[DATA UNDER STUDY Boundary: Start]

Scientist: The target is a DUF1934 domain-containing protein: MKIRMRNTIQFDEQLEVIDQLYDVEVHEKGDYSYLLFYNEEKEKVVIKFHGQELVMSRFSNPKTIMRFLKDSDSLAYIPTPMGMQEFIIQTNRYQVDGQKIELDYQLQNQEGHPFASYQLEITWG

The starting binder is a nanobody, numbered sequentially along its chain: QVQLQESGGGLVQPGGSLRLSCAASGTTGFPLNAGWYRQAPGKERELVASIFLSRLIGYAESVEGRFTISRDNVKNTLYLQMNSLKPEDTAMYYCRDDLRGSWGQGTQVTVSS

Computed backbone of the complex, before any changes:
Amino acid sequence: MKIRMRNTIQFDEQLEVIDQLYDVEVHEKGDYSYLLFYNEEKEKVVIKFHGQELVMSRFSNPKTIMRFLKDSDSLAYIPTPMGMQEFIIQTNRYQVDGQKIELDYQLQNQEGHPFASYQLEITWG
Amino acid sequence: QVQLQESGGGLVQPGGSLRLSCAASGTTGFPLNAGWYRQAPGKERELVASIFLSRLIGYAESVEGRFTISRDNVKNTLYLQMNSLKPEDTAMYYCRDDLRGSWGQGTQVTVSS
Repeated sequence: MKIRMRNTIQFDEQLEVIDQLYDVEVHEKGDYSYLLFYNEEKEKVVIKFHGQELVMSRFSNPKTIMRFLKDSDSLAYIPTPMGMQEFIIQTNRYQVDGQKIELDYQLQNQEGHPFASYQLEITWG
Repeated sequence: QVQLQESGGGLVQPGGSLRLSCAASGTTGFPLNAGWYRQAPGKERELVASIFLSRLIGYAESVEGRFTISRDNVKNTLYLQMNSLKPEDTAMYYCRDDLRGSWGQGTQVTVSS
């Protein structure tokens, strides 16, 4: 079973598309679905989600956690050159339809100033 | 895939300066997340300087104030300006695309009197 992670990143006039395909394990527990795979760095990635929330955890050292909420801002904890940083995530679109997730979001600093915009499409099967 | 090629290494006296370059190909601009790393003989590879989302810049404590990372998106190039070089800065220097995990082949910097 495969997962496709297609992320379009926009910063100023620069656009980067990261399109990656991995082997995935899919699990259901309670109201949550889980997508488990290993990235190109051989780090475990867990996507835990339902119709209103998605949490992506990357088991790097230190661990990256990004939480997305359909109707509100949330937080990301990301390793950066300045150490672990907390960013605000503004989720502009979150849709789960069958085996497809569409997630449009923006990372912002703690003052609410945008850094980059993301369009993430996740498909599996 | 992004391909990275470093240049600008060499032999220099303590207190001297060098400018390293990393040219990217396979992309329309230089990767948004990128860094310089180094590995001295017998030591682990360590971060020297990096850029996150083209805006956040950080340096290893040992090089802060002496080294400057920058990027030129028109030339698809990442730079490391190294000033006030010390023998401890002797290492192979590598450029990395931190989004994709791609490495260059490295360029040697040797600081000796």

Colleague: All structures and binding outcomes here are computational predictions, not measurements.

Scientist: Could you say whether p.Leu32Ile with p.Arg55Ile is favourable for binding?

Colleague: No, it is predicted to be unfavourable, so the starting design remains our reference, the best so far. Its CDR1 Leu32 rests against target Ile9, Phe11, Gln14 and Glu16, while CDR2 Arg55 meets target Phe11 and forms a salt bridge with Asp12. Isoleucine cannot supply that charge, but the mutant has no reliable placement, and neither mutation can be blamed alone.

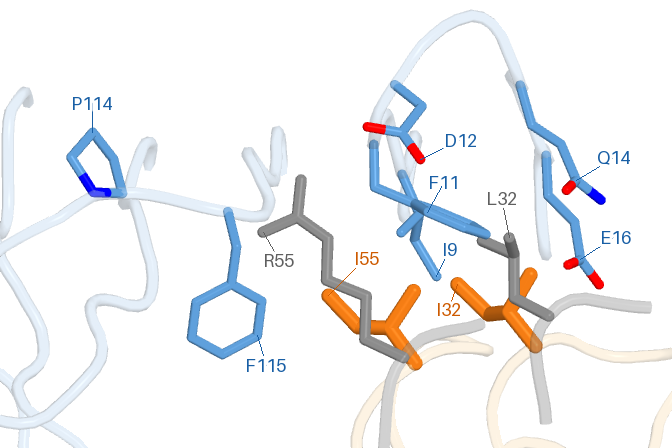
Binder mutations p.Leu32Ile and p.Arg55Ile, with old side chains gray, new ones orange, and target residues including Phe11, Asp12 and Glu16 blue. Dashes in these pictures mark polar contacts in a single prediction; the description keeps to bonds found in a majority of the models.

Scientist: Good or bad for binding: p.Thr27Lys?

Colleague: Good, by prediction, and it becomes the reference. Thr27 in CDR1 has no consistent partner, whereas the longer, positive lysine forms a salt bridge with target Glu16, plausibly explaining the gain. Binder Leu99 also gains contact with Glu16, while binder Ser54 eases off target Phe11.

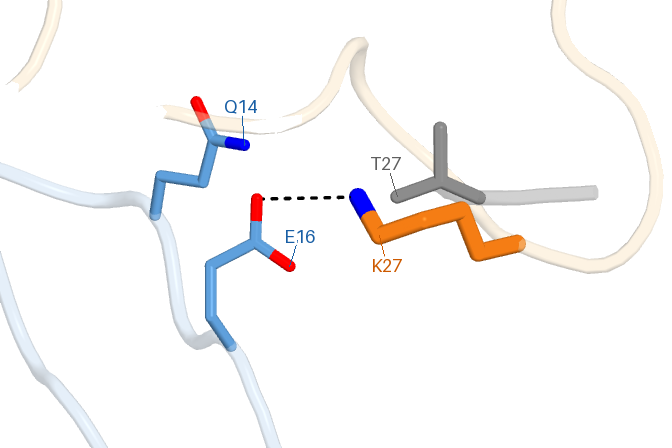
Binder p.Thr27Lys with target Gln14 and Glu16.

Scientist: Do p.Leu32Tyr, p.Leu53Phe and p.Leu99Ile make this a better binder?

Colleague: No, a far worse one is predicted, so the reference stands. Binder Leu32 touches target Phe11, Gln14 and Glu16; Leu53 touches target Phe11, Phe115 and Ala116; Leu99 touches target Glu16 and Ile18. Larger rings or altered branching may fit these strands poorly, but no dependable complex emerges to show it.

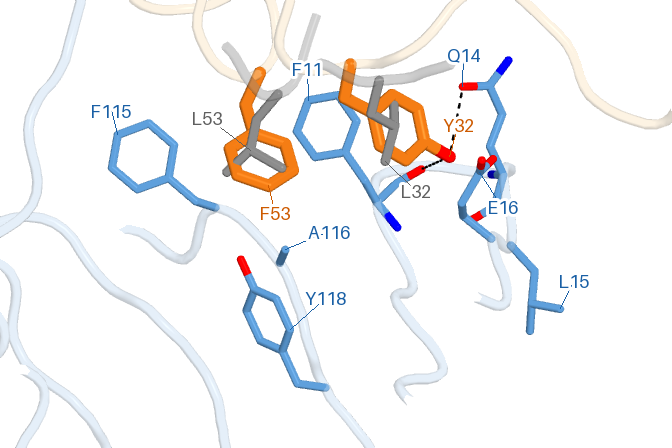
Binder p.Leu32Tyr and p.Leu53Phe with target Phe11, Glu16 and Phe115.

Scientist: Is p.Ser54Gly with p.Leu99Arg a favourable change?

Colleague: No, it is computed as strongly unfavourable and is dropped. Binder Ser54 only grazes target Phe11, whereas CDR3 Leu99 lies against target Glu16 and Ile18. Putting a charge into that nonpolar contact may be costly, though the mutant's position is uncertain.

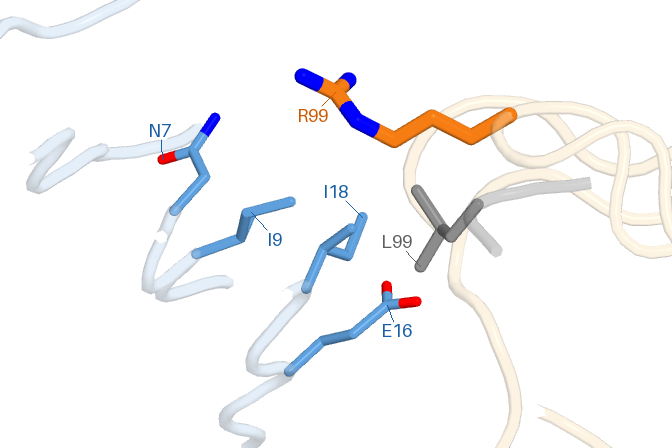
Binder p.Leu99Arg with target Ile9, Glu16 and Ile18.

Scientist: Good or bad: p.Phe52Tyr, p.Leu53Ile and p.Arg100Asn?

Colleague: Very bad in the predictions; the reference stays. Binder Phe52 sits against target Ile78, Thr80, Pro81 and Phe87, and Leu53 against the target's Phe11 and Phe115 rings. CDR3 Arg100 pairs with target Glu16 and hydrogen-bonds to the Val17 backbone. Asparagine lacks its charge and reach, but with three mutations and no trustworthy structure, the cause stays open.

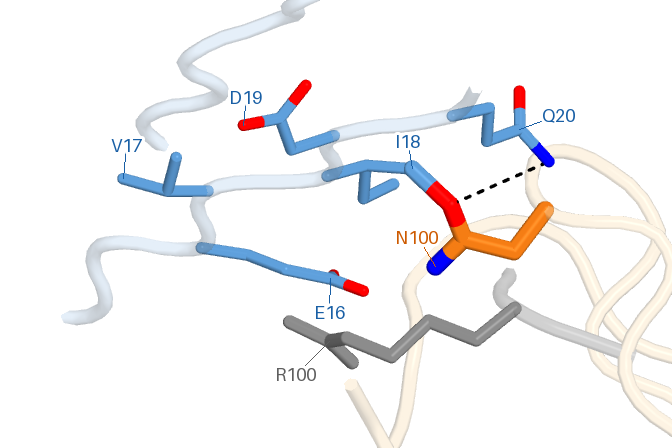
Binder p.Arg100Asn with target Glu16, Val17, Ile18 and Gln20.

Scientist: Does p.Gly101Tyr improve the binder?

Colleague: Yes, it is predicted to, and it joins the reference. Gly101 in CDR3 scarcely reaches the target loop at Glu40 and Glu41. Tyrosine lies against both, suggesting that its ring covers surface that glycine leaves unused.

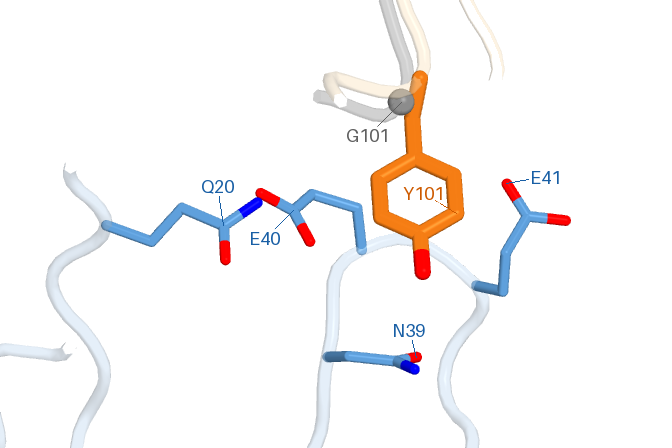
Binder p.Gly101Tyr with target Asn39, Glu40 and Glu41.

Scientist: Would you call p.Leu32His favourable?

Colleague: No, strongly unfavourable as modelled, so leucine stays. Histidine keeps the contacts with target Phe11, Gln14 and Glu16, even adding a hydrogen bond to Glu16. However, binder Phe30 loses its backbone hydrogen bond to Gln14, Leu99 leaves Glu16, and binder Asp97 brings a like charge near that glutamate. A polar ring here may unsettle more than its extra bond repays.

[DATA UNDER STUDY Boundary: End]

◆ THE PROBLEM:
Select every line in the material above where the string "acid" occurs, and copy it.

◆ TASK ANSWER:
Amino acid sequence: MKIRMRNTIQFDEQLEVIDQLYDVEVHEKGDYSYLLFYNEEKEKVVIKFHGQELVMSRFSNPKTIMRFLKDSDSLAYIPTPMGMQEFIIQTNRYQVDGQKIELDYQLQNQEGHPFASYQLEITWG
Amino acid sequence: QVQLQESGGGLVQPGGSLRLSCAASGTTGFPLNAGWYRQAPGKERELVASIFLSRLIGYAESVEGRFTISRDNVKNTLYLQMNSLKPEDTAMYYCRDDLRGSWGQGTQVTVSS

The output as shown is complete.